For the first four months of 2013, the market was in a 266,000 tonne surplus as world mine production increased by almost 9 percent compared with production in the 2012 period mainly owing to a recovery in production levels from constrained output in early 2012, according to the ICSG.
Meanwhile copper usage decreased by 4 percent compared with the same 2012 period, the ICSG report said.
Chinese apparent demand declined by 7 percent in the first four months of the year owing to a 45 percent decline in net imports of refined copper, the ICSG said.
World refined copper production increased 6 percent year over year in the first four month, with increased output in the Democratic Republic of Congo (40 percent), Zambia (21 percent) and China (14 percent).
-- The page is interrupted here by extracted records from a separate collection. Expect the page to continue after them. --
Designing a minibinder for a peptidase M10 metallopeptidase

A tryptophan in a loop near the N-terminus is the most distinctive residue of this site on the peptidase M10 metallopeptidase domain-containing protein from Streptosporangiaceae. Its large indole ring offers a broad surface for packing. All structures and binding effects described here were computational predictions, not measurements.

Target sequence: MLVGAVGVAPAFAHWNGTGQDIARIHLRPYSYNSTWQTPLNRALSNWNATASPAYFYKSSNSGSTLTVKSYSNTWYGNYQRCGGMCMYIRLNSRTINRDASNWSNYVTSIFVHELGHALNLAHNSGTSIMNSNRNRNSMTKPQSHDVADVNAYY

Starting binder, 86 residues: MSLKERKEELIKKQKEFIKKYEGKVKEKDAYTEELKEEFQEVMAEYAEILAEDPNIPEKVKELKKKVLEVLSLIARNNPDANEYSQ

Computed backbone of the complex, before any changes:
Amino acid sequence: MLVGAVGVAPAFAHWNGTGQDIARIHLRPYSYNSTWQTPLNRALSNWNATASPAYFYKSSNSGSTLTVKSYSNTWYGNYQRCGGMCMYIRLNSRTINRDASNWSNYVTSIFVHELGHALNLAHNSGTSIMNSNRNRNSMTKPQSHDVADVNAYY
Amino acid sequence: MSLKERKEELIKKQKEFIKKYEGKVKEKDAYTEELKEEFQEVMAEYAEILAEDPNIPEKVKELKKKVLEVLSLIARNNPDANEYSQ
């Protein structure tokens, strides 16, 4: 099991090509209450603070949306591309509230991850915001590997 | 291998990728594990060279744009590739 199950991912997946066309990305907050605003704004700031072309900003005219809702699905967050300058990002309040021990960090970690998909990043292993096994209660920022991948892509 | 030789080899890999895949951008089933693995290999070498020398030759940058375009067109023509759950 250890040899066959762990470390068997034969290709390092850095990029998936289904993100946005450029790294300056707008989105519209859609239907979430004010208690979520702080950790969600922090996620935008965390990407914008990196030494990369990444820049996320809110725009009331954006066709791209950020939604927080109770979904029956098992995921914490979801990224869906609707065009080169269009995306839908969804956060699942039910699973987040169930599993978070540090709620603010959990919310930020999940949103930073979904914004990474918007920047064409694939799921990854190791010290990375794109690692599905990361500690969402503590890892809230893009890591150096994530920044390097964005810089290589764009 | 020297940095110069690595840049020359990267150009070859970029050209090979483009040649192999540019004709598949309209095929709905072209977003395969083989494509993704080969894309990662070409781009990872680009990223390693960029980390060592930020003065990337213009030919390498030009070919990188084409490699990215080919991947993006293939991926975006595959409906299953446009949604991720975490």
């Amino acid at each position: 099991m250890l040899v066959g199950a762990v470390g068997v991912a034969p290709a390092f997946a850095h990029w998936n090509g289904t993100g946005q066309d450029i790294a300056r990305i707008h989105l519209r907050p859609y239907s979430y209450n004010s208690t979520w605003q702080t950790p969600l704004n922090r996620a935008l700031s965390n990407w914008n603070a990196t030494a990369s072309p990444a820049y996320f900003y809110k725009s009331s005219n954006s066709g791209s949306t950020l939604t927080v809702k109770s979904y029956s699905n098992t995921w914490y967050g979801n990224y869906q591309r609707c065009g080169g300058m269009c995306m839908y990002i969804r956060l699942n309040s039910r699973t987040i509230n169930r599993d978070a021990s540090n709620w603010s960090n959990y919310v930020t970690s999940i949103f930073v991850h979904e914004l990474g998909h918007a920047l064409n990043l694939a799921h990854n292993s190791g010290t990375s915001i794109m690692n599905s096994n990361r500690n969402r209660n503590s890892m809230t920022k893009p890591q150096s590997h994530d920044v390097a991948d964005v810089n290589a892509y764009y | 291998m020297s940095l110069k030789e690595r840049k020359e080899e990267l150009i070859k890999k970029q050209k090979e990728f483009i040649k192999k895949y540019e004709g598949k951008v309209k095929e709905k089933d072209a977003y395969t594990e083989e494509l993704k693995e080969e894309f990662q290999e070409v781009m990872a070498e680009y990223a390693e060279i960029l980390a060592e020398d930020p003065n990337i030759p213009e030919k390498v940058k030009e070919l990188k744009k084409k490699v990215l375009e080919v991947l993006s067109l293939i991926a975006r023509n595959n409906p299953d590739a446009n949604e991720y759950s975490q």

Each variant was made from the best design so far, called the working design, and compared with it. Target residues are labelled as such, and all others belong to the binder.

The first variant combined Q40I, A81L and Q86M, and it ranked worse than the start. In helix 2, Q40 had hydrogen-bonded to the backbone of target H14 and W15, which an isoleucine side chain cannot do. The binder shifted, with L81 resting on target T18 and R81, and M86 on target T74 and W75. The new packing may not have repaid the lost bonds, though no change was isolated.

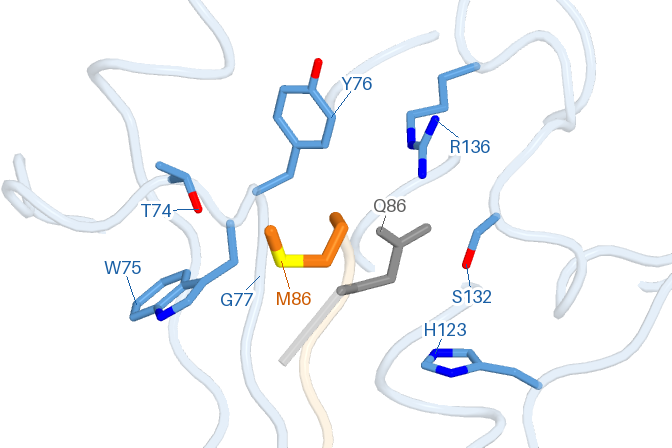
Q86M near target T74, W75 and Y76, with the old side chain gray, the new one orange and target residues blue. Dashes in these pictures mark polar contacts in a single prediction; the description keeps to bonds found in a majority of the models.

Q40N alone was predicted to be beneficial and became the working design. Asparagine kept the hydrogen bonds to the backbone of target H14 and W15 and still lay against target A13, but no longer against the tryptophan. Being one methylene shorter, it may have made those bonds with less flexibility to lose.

Production declined by 6 percent in Chile, the worlds largest refined copper producer.
Second quarter production results from major producers have indicated output strength at key copper mines, Barclays Capital analysts said in a July 19 report.
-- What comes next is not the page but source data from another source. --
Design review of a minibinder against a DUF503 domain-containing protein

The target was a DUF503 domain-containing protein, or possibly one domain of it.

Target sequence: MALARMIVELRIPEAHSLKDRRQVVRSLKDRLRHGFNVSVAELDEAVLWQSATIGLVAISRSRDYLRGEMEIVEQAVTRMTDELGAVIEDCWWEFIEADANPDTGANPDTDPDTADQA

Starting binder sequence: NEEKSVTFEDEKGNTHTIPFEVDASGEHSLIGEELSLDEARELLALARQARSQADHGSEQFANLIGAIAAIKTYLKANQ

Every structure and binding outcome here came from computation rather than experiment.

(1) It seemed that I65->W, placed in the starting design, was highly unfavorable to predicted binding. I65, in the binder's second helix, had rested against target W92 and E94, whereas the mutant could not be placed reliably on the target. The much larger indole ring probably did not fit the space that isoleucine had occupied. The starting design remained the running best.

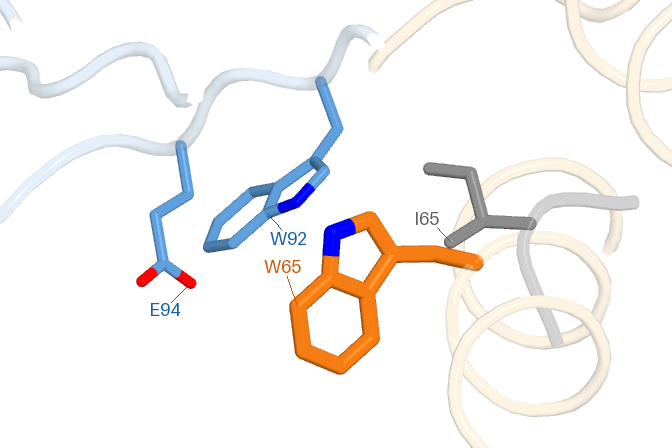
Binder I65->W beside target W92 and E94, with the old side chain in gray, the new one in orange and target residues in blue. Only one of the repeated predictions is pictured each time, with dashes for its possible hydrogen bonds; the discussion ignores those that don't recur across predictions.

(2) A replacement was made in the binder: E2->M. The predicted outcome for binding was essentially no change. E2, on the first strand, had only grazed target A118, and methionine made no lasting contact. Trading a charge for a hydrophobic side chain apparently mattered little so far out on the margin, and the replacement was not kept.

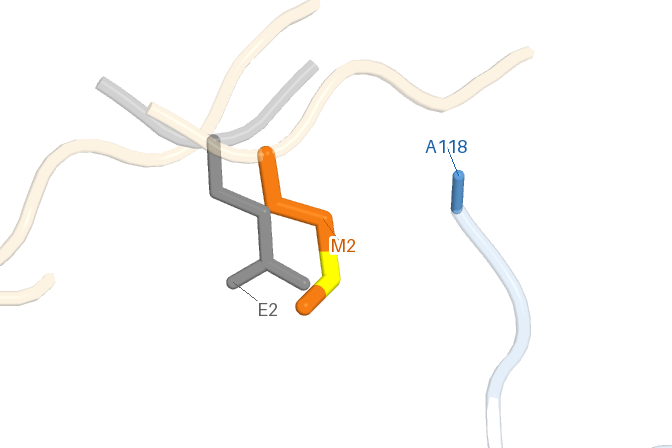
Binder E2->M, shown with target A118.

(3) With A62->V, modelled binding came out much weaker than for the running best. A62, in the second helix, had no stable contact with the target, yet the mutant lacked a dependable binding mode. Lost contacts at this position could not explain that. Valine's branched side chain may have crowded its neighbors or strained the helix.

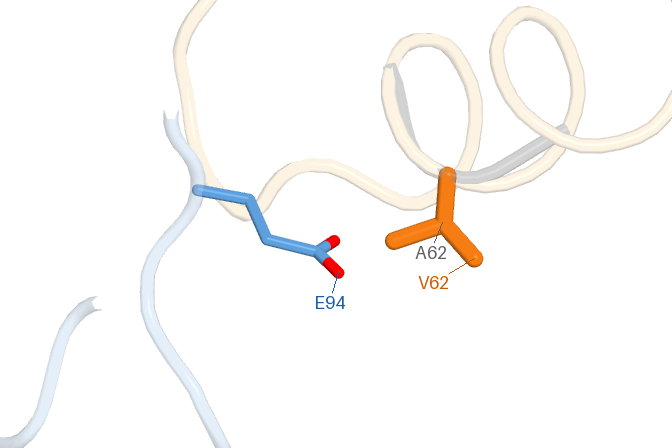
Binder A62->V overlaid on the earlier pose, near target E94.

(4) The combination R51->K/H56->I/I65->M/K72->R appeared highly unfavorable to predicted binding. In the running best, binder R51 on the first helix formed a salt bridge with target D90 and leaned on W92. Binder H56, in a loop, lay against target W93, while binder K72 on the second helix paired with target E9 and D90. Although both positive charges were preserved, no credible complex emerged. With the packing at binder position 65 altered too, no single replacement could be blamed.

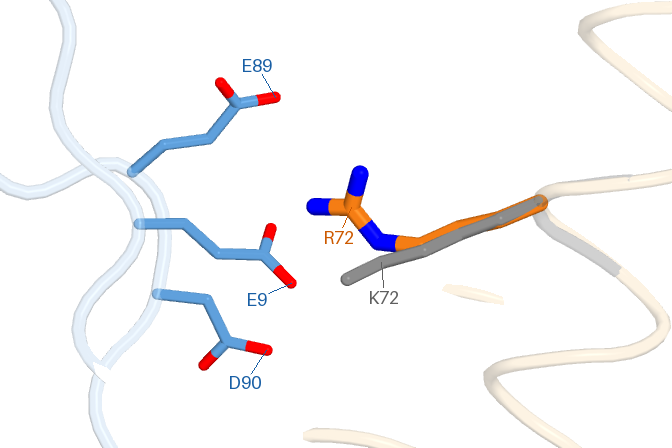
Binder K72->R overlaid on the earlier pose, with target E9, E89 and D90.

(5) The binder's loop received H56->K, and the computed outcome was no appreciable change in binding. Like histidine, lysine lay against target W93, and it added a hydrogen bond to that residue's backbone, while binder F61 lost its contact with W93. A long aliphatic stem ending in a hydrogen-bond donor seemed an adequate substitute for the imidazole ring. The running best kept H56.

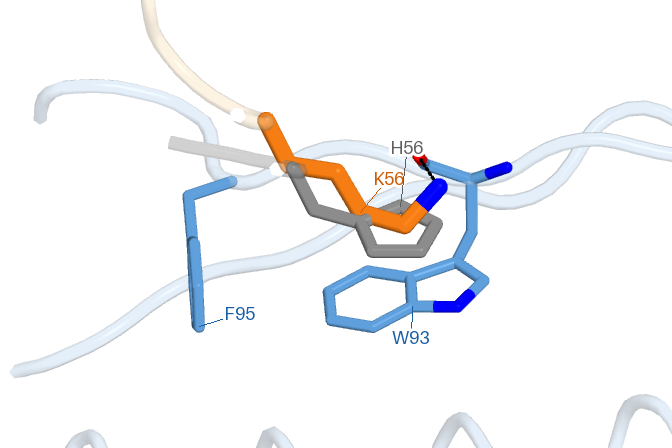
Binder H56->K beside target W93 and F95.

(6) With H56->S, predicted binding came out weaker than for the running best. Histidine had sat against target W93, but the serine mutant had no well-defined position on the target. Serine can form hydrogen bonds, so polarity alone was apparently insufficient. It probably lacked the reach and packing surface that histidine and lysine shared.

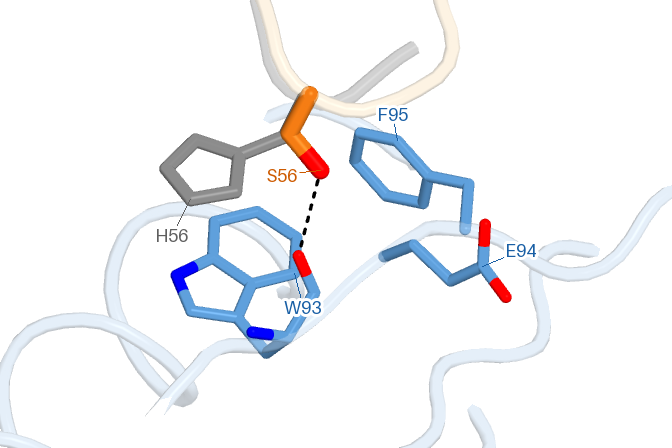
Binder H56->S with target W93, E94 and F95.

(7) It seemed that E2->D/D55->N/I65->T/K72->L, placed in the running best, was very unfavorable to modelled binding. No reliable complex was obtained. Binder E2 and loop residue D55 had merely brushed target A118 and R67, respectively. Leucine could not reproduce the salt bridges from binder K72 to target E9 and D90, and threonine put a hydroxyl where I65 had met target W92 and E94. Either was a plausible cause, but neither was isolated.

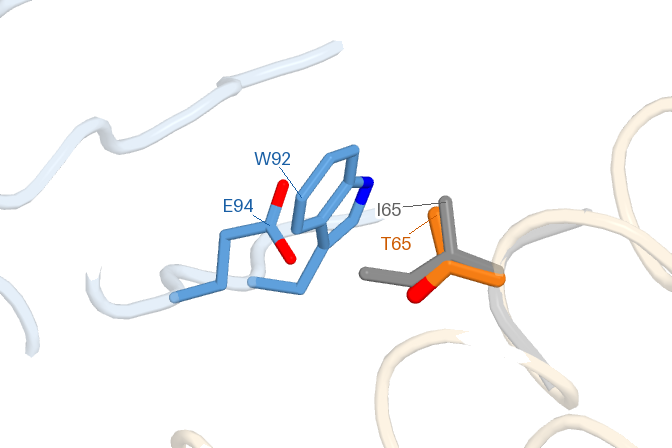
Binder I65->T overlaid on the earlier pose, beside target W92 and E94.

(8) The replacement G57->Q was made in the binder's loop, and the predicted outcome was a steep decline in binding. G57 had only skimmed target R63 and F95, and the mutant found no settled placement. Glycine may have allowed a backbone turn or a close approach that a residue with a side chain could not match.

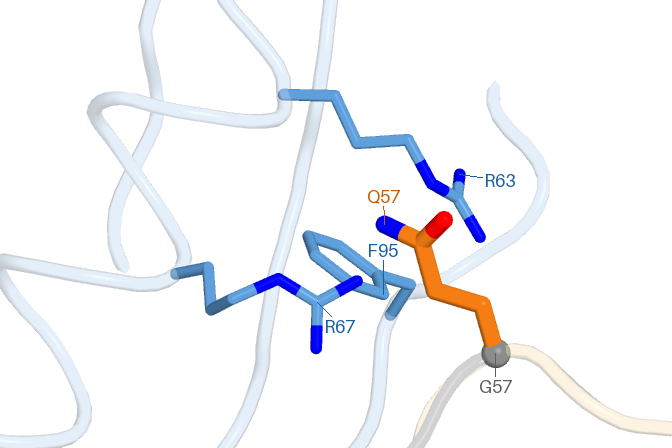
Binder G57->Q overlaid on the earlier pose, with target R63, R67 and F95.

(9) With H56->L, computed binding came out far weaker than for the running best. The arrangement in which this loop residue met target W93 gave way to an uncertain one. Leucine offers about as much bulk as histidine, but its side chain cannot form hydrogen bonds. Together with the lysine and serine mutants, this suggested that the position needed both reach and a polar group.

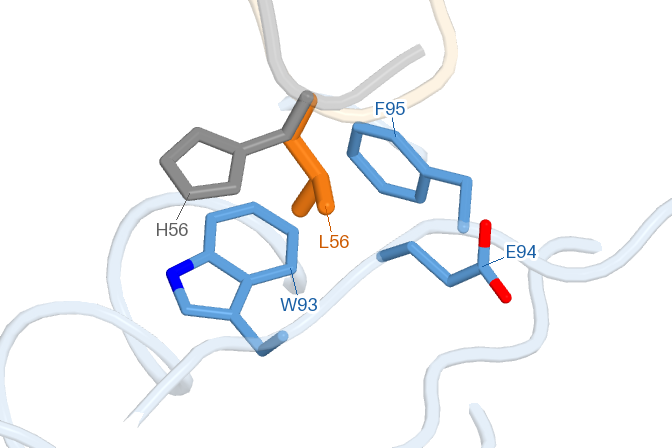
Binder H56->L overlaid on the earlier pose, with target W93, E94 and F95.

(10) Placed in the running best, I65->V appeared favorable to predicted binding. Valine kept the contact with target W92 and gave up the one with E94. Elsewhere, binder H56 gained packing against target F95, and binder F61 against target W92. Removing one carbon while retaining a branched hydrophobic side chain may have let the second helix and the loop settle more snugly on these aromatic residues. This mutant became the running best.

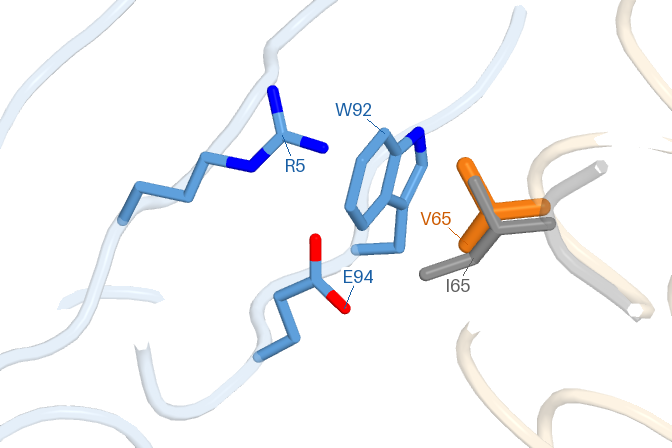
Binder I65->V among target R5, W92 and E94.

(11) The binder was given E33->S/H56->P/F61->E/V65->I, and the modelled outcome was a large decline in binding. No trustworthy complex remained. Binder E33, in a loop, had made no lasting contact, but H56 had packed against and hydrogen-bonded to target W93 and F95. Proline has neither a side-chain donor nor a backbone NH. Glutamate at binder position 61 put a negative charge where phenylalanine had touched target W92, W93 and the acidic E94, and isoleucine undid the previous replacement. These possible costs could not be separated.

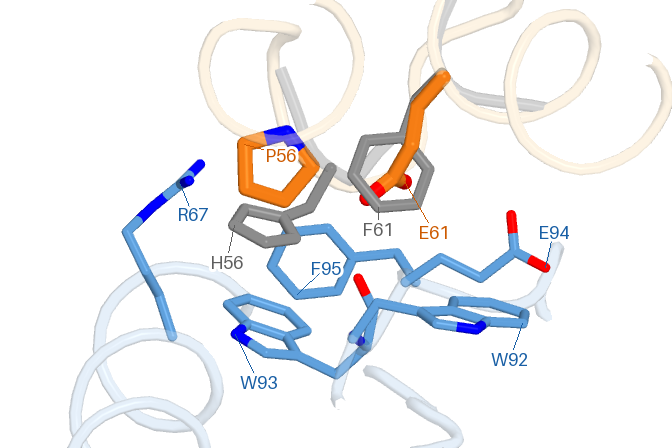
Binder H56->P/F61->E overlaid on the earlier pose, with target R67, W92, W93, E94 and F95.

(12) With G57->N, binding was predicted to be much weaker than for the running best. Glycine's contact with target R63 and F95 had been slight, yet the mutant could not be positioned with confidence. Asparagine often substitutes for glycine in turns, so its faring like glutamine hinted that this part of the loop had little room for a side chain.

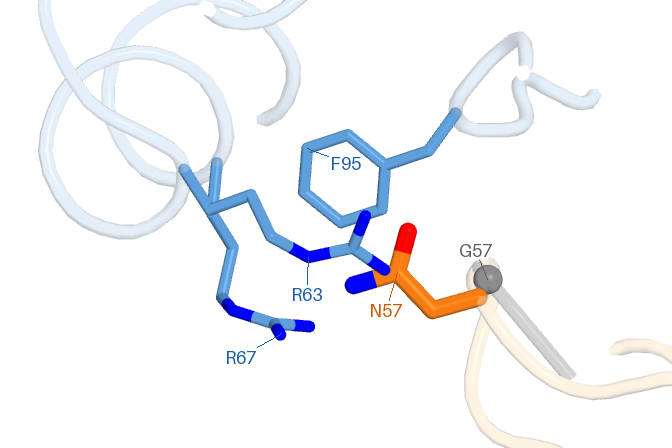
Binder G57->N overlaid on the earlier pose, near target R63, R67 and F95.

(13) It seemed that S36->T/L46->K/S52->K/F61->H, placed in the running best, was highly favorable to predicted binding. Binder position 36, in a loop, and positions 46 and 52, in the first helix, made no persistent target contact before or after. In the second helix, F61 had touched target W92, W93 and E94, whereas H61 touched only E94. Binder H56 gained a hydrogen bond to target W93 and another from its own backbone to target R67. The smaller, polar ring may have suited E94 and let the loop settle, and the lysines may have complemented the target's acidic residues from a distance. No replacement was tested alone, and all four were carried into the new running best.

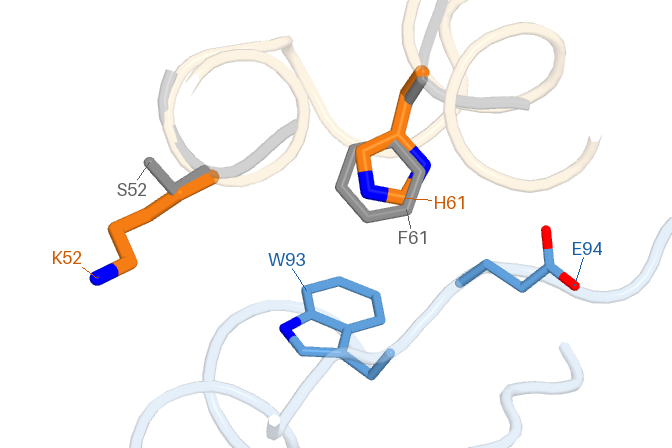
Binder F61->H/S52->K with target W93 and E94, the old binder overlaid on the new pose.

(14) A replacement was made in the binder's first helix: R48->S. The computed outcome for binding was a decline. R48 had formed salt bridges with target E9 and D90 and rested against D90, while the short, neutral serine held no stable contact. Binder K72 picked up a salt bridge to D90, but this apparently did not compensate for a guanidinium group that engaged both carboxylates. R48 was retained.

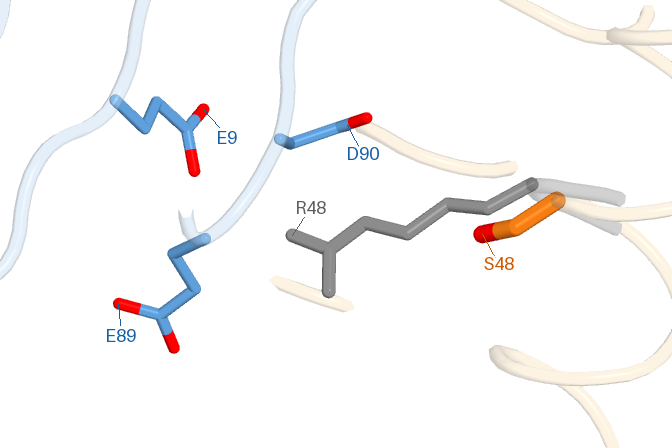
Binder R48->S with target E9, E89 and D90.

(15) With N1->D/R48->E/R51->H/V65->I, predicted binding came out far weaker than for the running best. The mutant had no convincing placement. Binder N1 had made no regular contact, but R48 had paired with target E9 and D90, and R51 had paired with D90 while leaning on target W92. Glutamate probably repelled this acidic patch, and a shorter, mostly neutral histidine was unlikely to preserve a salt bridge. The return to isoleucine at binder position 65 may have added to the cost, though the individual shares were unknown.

"So far, corporate results indicate that production strength at key copper mines continued in (the second quarter), with guidance suggesting mounting upside risk to (second half) output.," the analysts said in the report.
Production results from Anglo American Plc., BHP Billiton Plc. and Rio Tinto Plc. were cited as examples of very strong (year- over- year) production growth and positive guidance by the analysts.
Anglo Americans copper production grew 14 percent year over year in the second quarter (amm.com., July 19
), BHP Billiton saw a 7- percent growth in copper production (amm.com, July 17
), and Rio Tinto produced 10 percent more copper year over year (amm.com, July
Rio Tinto in particular improved because of a quicker recovery than expected at Kennecott after the wall slide in April, Barclays said.
The production results to date "suggest confidence and even upside risks" to Barclays forecast of 3.1 percent growth in the global copper mine output in 2013 to 17.2 million tonnes, the analysts said. Barclays estimates copper production in the second half of 2013 of 8.74 million tonnes.